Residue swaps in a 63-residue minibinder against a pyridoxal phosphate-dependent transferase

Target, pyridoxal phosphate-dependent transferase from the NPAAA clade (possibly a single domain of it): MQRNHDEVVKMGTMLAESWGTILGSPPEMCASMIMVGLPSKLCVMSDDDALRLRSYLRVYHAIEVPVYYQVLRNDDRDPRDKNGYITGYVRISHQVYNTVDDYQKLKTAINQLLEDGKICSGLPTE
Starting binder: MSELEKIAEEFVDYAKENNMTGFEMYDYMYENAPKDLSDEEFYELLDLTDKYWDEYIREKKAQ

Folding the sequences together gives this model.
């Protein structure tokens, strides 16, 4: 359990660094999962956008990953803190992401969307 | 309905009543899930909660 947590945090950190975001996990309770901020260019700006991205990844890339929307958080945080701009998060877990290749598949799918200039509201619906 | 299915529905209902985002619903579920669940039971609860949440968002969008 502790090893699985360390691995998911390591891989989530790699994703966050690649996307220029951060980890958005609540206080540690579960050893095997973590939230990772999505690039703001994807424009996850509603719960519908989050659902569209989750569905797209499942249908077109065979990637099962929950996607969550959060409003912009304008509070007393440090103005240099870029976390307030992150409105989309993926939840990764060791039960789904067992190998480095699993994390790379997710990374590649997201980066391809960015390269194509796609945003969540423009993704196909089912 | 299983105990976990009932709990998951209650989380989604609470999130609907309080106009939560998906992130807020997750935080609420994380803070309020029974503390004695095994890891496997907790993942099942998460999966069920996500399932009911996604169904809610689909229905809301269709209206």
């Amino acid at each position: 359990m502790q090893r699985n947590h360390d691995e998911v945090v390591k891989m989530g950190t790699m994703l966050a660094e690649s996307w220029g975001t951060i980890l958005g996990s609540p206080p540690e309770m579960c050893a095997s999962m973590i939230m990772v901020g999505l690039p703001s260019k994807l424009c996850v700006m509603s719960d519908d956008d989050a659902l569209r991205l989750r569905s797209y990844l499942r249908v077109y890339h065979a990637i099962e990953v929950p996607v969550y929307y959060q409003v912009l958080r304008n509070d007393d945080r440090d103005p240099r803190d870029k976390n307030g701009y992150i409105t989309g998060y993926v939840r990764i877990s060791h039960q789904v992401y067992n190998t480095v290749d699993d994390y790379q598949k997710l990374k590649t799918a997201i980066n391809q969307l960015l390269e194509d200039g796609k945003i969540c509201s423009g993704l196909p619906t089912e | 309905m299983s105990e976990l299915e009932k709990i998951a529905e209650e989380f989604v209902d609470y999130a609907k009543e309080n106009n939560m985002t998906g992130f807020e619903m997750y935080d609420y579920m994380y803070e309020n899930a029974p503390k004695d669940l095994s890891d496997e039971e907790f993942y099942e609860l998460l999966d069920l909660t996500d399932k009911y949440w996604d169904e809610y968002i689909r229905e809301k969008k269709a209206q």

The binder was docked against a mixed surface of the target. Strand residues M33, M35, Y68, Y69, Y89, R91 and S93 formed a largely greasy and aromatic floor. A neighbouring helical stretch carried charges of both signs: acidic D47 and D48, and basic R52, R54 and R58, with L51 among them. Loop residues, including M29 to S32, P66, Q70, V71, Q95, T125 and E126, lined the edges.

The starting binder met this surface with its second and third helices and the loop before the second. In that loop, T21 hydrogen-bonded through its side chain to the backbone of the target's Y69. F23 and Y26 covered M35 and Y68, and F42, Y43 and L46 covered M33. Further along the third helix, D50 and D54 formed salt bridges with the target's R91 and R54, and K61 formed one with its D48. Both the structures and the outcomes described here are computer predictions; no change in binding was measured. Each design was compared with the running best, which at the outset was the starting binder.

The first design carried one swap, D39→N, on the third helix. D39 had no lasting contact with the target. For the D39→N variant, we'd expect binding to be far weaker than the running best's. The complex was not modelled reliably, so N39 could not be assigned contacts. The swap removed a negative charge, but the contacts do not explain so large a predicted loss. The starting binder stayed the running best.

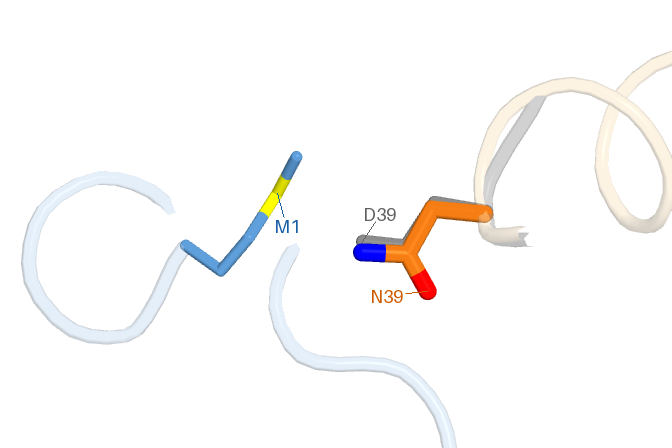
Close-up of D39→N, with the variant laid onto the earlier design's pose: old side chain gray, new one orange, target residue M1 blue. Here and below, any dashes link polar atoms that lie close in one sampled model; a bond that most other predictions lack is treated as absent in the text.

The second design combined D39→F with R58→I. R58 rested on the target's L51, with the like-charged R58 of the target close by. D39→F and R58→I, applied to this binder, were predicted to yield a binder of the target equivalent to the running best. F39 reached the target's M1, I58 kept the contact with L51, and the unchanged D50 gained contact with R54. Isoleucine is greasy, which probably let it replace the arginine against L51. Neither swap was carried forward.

◆ **WHAT YOU SHOULD DO**
Among the lines of the preceding data, which ones hold the word "pyridoxal"? List them.

◆ **TASK ANSWER**
Residue swaps in a 63-residue minibinder against a pyridoxal phosphate-dependent transferase
Target, pyridoxal phosphate-dependent transferase from the NPAAA clade (possibly a single domain of it): MQRNHDEVVKMGTMLAESWGTILGSPPEMCASMIMVGLPSKLCVMSDDDALRLRSYLRVYHAIEVPVYYQVLRNDDRDPRDKNGYITGYVRISHQVYNTVDDYQKLKTAINQLLEDGKICSGLPTE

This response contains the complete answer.